In the work by Menniti and colleagues , authors agree that smart grids are emerging as a complex system that enables fine-grained monitoring and control of energy consumers and producers within the electricity network. With such a perspective in mind, they propose a new market platform in order to coordinate the energy exchanges among several micro smart grids aggregated in a virtual energy district. Their approach is illustrated in a simulated environment and some preliminary results are discussed. In a more applied point of view, Huerta-Medina and Corominas  report on the implementation of an energy simulator for the installation of a lighting smart grid. Their simulator allows for the assessment of different performance metrics of the system, such as monetary savings, consumption and CO2 emissions. Authors emphasise on the platform flexibility, which is able to simulate different set-ups such as wind and solar energy plants, as well as a city lighting grid. Finally, Zhong with associates  address machine-to-machine (M2M) communication issues in the context of smart grids. Authors identify important capabilities that need to be developed in M2M systems so as to fully realize and enable new smart services. The paper also provides an overview of M2M and its applications to smart grids, particularly discussing on technical areas where data mining and machine learning can play an important role in the realisation of future power grids.
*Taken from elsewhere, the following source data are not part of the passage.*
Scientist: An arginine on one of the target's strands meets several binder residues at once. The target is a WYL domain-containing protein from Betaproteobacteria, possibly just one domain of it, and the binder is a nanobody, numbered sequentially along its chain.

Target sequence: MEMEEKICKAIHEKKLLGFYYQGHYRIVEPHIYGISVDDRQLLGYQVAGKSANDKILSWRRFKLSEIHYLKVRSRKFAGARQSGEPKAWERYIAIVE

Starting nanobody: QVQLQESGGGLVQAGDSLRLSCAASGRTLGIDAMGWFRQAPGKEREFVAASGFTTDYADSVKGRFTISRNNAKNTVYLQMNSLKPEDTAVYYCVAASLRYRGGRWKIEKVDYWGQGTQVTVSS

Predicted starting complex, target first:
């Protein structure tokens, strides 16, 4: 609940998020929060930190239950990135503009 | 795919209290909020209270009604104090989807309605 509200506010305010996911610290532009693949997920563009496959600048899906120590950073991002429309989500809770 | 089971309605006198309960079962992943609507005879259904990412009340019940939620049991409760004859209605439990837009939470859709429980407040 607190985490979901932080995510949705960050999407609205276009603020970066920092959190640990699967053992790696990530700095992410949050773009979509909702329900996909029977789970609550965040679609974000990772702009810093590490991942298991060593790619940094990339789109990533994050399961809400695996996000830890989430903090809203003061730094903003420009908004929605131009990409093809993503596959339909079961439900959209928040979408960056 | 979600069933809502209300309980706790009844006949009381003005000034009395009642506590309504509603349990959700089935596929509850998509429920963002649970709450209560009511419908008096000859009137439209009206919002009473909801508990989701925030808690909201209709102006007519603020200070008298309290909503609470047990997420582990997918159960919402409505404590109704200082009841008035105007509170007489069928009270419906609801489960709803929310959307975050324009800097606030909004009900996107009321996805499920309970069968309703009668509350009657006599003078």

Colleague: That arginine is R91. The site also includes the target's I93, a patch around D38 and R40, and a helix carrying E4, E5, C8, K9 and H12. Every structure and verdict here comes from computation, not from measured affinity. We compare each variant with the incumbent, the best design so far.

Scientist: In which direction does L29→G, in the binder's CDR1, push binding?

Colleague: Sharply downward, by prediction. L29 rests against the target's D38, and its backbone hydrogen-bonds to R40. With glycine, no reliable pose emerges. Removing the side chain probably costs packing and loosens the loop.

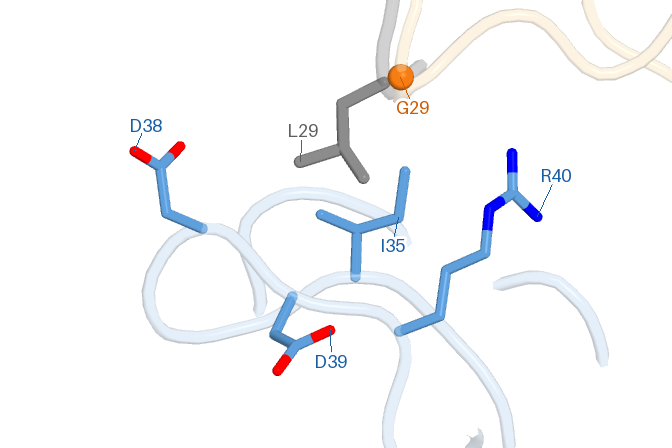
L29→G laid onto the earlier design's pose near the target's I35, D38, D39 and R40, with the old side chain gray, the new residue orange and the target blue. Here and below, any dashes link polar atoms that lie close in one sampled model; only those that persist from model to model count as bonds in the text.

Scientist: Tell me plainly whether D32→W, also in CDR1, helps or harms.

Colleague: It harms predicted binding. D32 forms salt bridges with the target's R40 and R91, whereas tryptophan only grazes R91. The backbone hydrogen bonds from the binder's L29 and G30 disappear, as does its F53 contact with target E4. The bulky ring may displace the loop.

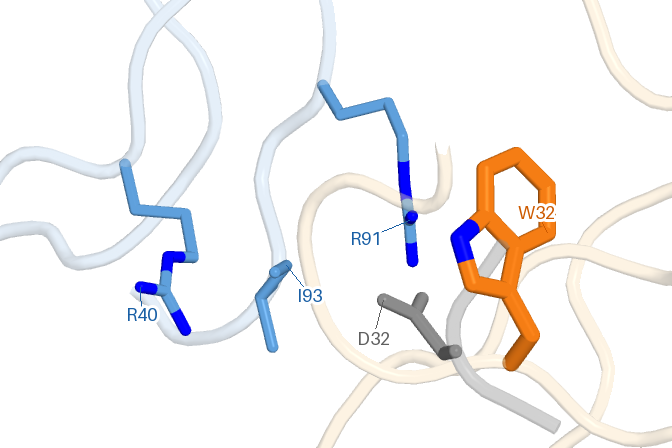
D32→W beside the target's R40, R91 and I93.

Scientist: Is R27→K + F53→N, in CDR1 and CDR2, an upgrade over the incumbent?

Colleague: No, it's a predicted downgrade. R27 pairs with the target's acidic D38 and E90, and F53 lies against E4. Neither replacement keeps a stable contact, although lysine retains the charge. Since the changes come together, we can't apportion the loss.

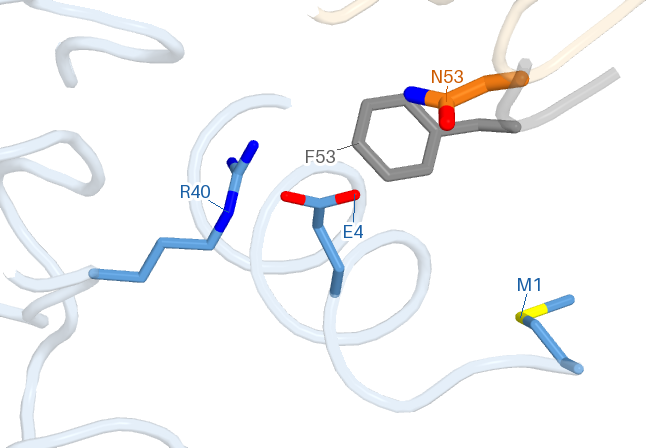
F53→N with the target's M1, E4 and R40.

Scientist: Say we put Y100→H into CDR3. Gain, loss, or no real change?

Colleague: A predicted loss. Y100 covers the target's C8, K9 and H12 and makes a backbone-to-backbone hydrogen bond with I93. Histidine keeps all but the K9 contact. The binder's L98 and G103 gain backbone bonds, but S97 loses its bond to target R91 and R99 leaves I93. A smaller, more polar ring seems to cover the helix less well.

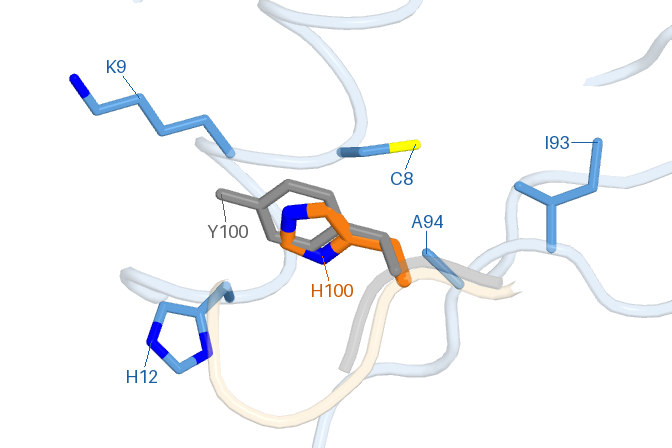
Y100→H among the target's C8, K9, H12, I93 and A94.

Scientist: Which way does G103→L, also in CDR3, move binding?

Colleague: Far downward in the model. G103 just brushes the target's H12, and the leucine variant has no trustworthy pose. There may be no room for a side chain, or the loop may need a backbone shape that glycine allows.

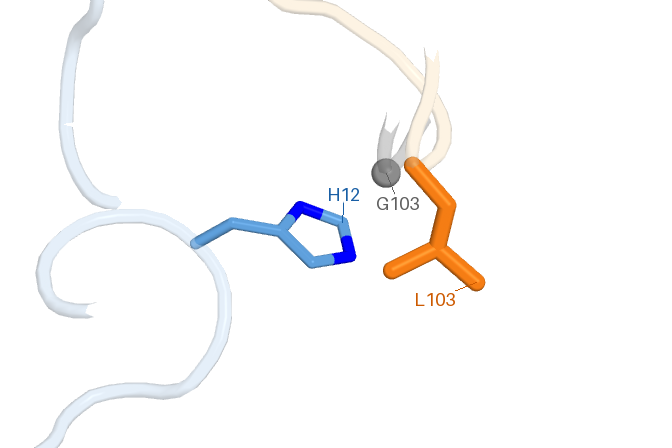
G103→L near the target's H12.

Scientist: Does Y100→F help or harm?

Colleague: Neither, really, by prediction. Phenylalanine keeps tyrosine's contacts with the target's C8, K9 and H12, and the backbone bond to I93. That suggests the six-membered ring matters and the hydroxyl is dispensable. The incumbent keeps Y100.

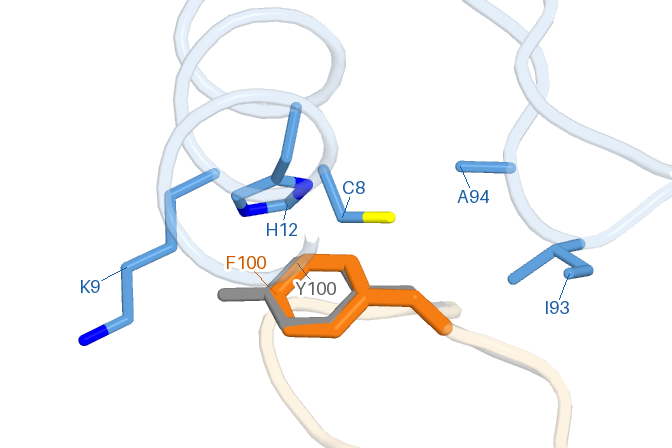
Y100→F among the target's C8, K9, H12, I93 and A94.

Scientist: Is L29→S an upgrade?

Smart grids play an imperative role in the smartification process of urban areas towards energy efficiency and sustainability. They provide smart cities with an appropriate orchestration of the needs and capabilities of all entities in the electricity market, namely end-users, generators, grid operators, and stakeholders, maximising system reliability, resilience and stability. The effective realisation of smart grids however still poses enormous challenges requiring the engagement of all interested parties to develop tailored technical, financial and regulatory solutions, which will enable their full potential.
IEEE Xplore References
- D. Menniti, N. Sorrentino, A. Pinnarelli, A. Burgio, G. Brusco and G. Belli, "In the future Smart Cities: Coordination of micro Smart Grids in a Virtual Energy District," Power Electronics, Electrical Drives, Automation and Motion (SPEEDAM), 2014 International Symposium on, Ischia, 2014, pp. 676-682.
- N. Huerta-Medina and E. L. Corominas, "A set of software tools for management and simulation of a Lighting Smart Grid," New Concepts in Smart Cities: Fostering Public and Private Alliances (SmartMILE), 2013 International Conference on, Gijon, 2013, pp. 1-6.
- Z. Fan, Q. Chen, G. Kalogridis, S. Tan and D. Kaleshi, "The power of data: Data analytics for M2M and smart grid," 2012 3rd IEEE PES Innovative Smart Grid Technologies Europe (ISGT Europe), Berlin, 2012, pp. 1-8.